Rweymamu v. Cote, No. 061041 (2nd Cir. March 21, 2008)(access through the 2nd circuit website). The opinion begins:

Appeal from a judgment of the United States District Court for the District of Connecticut (Warren W. Eginton, Judge) concluding that the “ministerial exception” to Title VII barred plaintiff’s suit and granting defendants’ motion to dismiss for lack of jurisdiction. We hold that Title VII is unconstitutional as applied in this case and that the ministerial exception bars plaintiff’s claim. AFFIRMED.

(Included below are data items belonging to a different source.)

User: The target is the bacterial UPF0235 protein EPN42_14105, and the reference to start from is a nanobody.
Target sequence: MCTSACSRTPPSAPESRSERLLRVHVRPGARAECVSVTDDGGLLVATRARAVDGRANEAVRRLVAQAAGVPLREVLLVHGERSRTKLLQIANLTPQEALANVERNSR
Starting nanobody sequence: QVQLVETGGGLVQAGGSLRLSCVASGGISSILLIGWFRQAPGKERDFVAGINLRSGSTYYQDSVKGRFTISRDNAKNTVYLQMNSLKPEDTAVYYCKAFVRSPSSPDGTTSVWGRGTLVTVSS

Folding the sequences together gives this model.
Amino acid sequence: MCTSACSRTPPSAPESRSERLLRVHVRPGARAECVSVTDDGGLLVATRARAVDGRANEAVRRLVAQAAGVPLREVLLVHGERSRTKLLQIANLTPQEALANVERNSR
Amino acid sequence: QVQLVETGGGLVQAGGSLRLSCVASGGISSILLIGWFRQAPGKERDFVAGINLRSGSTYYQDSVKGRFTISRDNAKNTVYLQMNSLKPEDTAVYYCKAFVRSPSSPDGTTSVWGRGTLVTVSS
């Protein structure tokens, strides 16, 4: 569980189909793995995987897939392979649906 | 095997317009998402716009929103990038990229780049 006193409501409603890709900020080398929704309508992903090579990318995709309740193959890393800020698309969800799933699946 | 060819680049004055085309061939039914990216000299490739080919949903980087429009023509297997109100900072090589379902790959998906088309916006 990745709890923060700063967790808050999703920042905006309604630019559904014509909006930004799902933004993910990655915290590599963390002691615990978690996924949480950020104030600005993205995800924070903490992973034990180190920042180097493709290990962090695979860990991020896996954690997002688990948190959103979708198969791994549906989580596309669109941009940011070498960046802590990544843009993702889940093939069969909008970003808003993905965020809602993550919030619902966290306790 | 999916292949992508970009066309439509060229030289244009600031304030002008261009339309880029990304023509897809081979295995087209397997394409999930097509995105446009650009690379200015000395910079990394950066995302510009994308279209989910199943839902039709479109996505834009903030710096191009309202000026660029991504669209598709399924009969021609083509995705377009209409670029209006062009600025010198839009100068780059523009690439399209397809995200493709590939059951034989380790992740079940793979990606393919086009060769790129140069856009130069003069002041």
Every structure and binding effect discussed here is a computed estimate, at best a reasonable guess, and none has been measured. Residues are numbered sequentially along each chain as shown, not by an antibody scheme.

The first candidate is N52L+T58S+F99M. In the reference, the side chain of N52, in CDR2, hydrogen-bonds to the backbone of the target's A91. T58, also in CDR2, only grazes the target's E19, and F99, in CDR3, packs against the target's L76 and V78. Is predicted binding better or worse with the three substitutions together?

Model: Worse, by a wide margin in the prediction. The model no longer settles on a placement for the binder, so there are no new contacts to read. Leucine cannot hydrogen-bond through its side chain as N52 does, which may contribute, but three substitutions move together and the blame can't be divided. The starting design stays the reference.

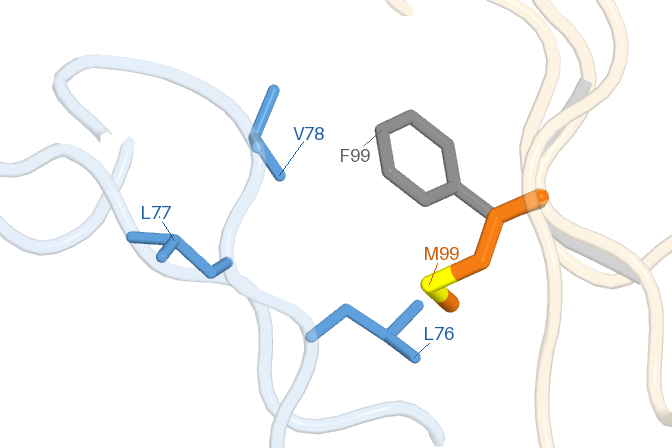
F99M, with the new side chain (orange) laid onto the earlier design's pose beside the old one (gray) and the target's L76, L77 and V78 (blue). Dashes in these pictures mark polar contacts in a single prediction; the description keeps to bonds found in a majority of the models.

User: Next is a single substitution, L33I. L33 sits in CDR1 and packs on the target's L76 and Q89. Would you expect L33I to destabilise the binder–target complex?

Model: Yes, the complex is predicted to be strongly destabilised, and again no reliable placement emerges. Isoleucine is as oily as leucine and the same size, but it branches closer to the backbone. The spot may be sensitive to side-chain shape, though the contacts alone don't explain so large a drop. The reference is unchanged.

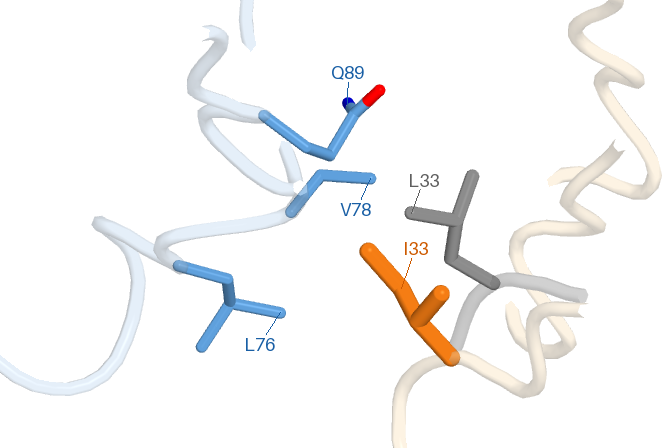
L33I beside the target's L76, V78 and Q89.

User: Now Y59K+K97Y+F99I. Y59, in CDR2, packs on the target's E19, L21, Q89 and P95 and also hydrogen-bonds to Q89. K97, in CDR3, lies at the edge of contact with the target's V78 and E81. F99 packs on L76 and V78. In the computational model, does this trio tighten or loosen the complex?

Alleging that the Roman Catholic Diocese of Norwich, through its Bishop, misapplied canon law in denying him a requested promotion and, ultimately, in terminating him, Father Justinian Rweyemamu, an African-American Catholic priest, claims racial discrimination in a Title VII suit against the Bishop and the Diocese. After the district court dismissed the suit pursuant to the “ministerial exception,” Father Justinian appealed. The question we must decide is whether, under the First Amendment, Title VII is unconstitutional as applied in this case. In reaching this constitutional question, we distinguish this case from our decision in Hankins v. Lyght, 441 F.3d 96, 99 (2d Cir. 2006), which held that a federal statute, the Religious Freedom Restoration Act (RFRA) of 1993, 42 U.S.C. §§ 2000bb, 2000bb-1 to 3 -4, governed the merits of an age discrimination action against a church.